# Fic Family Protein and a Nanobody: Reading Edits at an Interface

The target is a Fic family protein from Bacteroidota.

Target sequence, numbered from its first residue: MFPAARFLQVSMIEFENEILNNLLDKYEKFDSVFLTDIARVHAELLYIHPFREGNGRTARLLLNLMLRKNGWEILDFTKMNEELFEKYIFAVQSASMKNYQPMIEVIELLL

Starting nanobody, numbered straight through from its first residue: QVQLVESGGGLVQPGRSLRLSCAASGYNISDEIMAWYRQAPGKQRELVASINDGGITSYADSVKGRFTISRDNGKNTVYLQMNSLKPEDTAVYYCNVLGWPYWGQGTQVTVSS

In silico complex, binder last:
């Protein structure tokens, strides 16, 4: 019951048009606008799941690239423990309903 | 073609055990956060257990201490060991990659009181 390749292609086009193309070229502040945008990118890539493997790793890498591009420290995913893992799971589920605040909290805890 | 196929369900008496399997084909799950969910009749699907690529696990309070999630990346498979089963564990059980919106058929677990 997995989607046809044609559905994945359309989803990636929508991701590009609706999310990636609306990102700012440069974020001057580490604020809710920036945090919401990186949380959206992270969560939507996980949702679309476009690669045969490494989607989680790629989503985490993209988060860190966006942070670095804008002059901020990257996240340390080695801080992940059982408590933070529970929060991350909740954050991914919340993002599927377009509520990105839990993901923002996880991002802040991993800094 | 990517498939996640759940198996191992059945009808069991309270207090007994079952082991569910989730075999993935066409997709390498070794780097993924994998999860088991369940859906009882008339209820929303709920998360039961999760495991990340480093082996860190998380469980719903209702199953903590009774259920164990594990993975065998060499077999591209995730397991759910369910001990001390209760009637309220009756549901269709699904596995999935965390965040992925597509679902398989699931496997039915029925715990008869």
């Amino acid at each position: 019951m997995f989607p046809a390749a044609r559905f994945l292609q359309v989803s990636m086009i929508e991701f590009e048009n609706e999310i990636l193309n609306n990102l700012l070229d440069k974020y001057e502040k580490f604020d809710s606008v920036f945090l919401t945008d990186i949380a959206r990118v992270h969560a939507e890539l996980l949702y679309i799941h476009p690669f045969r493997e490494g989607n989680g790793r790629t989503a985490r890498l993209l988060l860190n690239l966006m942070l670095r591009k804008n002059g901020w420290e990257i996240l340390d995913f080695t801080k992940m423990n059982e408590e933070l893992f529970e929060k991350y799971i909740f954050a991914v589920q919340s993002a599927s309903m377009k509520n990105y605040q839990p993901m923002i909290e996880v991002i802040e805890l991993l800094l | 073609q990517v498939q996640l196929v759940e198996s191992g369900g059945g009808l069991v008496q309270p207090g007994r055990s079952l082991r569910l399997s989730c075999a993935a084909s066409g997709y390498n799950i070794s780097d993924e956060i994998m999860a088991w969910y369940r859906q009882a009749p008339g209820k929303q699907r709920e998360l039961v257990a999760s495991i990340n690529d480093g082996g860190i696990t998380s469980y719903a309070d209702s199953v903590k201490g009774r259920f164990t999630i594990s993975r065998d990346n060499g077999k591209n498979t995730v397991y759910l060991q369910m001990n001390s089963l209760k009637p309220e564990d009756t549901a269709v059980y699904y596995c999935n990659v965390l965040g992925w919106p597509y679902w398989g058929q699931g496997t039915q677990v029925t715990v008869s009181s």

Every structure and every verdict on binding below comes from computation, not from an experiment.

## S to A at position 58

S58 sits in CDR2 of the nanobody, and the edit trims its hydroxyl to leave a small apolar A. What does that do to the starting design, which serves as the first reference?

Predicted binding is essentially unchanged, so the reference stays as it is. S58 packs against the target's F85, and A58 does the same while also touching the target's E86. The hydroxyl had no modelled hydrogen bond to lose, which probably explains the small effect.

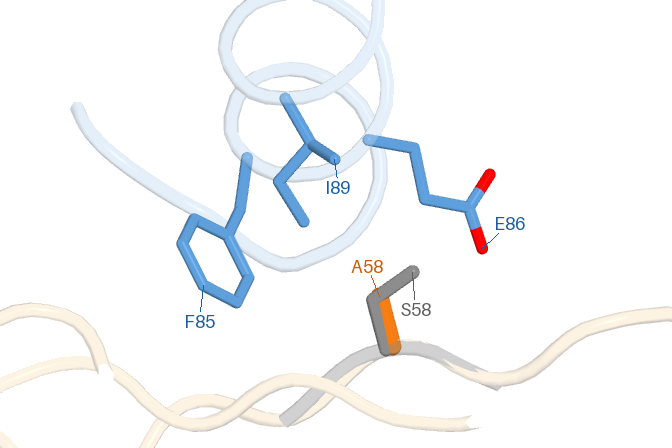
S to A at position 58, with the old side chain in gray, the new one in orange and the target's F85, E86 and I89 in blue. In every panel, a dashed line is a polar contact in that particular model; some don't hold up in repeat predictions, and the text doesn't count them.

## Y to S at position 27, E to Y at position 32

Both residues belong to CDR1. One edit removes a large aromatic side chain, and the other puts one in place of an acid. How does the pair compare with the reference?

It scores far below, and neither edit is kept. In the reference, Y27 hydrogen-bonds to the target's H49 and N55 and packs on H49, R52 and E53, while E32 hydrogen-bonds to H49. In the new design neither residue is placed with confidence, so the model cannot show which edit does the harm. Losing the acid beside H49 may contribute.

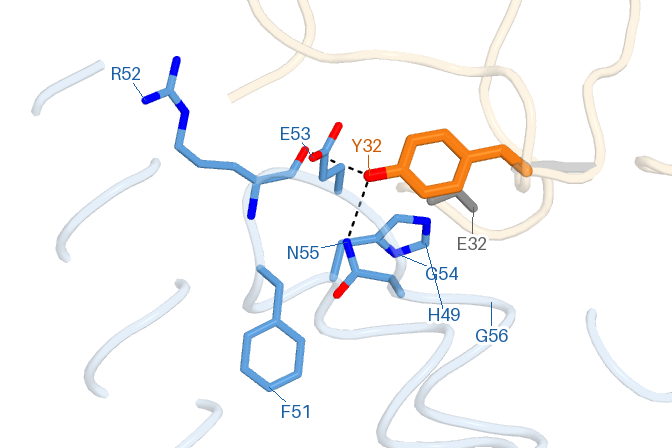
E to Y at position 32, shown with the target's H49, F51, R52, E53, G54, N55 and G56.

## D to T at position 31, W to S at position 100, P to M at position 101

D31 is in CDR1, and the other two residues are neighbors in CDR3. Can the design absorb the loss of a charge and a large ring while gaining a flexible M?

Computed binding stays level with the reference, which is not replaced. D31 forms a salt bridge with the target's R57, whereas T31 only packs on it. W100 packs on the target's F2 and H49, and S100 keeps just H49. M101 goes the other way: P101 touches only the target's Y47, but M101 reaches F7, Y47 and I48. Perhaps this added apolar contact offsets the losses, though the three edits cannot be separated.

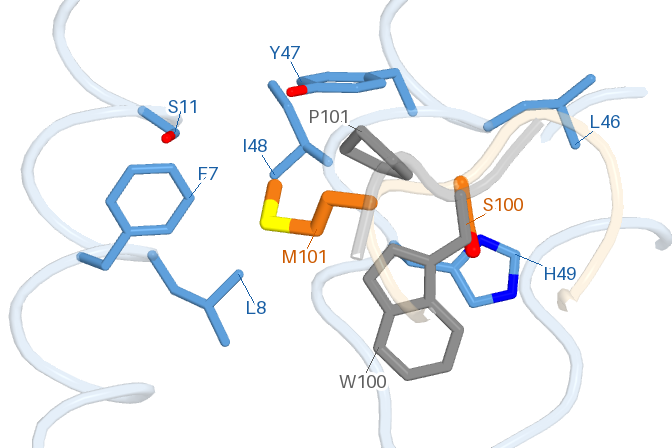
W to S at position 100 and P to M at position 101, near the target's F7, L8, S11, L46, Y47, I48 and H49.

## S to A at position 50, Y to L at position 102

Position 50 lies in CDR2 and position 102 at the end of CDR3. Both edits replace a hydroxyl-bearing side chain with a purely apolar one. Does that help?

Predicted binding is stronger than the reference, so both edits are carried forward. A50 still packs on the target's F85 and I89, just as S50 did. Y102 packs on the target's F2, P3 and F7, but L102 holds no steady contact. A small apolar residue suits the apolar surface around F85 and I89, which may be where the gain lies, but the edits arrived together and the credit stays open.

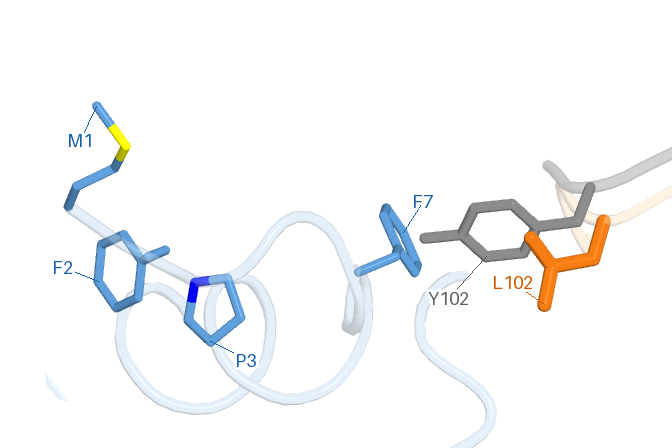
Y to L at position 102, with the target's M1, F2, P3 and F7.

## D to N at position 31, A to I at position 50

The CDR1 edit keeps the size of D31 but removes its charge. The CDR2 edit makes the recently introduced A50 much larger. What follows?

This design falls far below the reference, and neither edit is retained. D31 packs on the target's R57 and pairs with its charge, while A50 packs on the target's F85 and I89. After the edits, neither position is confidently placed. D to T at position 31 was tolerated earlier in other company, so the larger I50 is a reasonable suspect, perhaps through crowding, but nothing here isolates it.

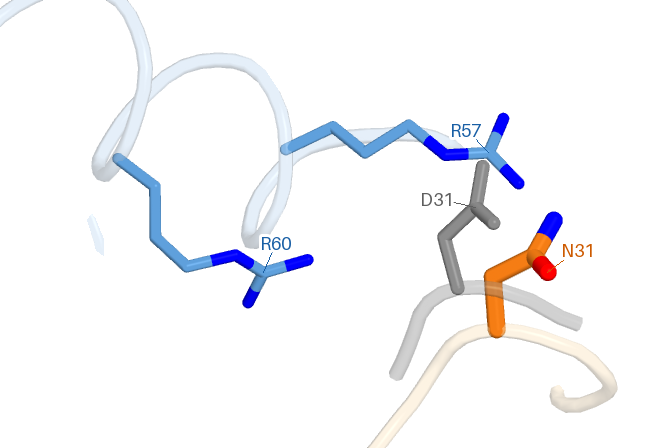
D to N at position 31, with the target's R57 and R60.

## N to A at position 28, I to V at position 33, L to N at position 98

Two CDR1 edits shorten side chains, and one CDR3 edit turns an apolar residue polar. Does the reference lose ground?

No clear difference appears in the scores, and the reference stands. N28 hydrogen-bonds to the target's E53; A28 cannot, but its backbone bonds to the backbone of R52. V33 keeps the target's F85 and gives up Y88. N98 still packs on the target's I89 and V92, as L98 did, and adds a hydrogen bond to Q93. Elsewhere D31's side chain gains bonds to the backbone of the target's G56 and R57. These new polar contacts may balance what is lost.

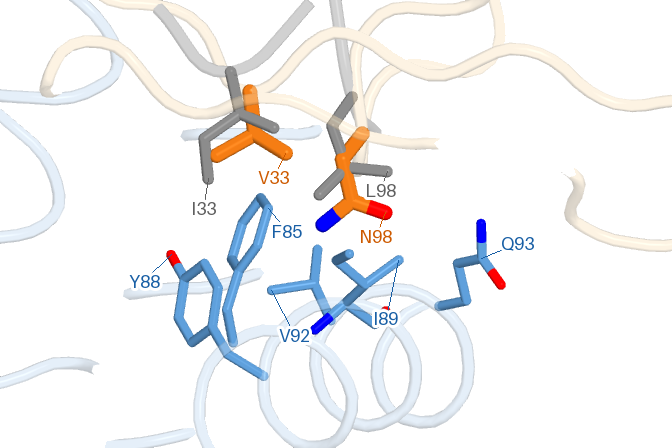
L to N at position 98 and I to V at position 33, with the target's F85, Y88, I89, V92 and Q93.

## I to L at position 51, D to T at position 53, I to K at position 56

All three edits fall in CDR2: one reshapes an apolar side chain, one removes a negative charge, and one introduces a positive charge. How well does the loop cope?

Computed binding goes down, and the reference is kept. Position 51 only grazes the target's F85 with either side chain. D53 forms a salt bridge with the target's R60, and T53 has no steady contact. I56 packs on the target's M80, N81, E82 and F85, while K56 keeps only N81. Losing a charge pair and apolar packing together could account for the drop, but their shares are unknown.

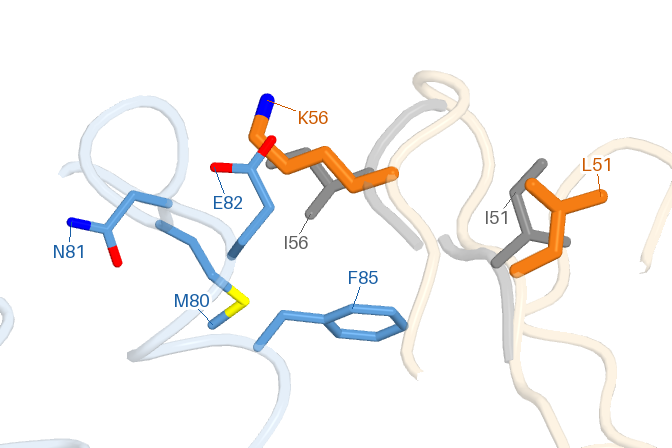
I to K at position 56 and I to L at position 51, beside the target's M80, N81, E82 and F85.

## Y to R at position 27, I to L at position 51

◇ ◇ ◇ ◇ ◇ ◇ ◇

Tell how many lines of the data above hold the string "numbered". The number alone is the answer.

2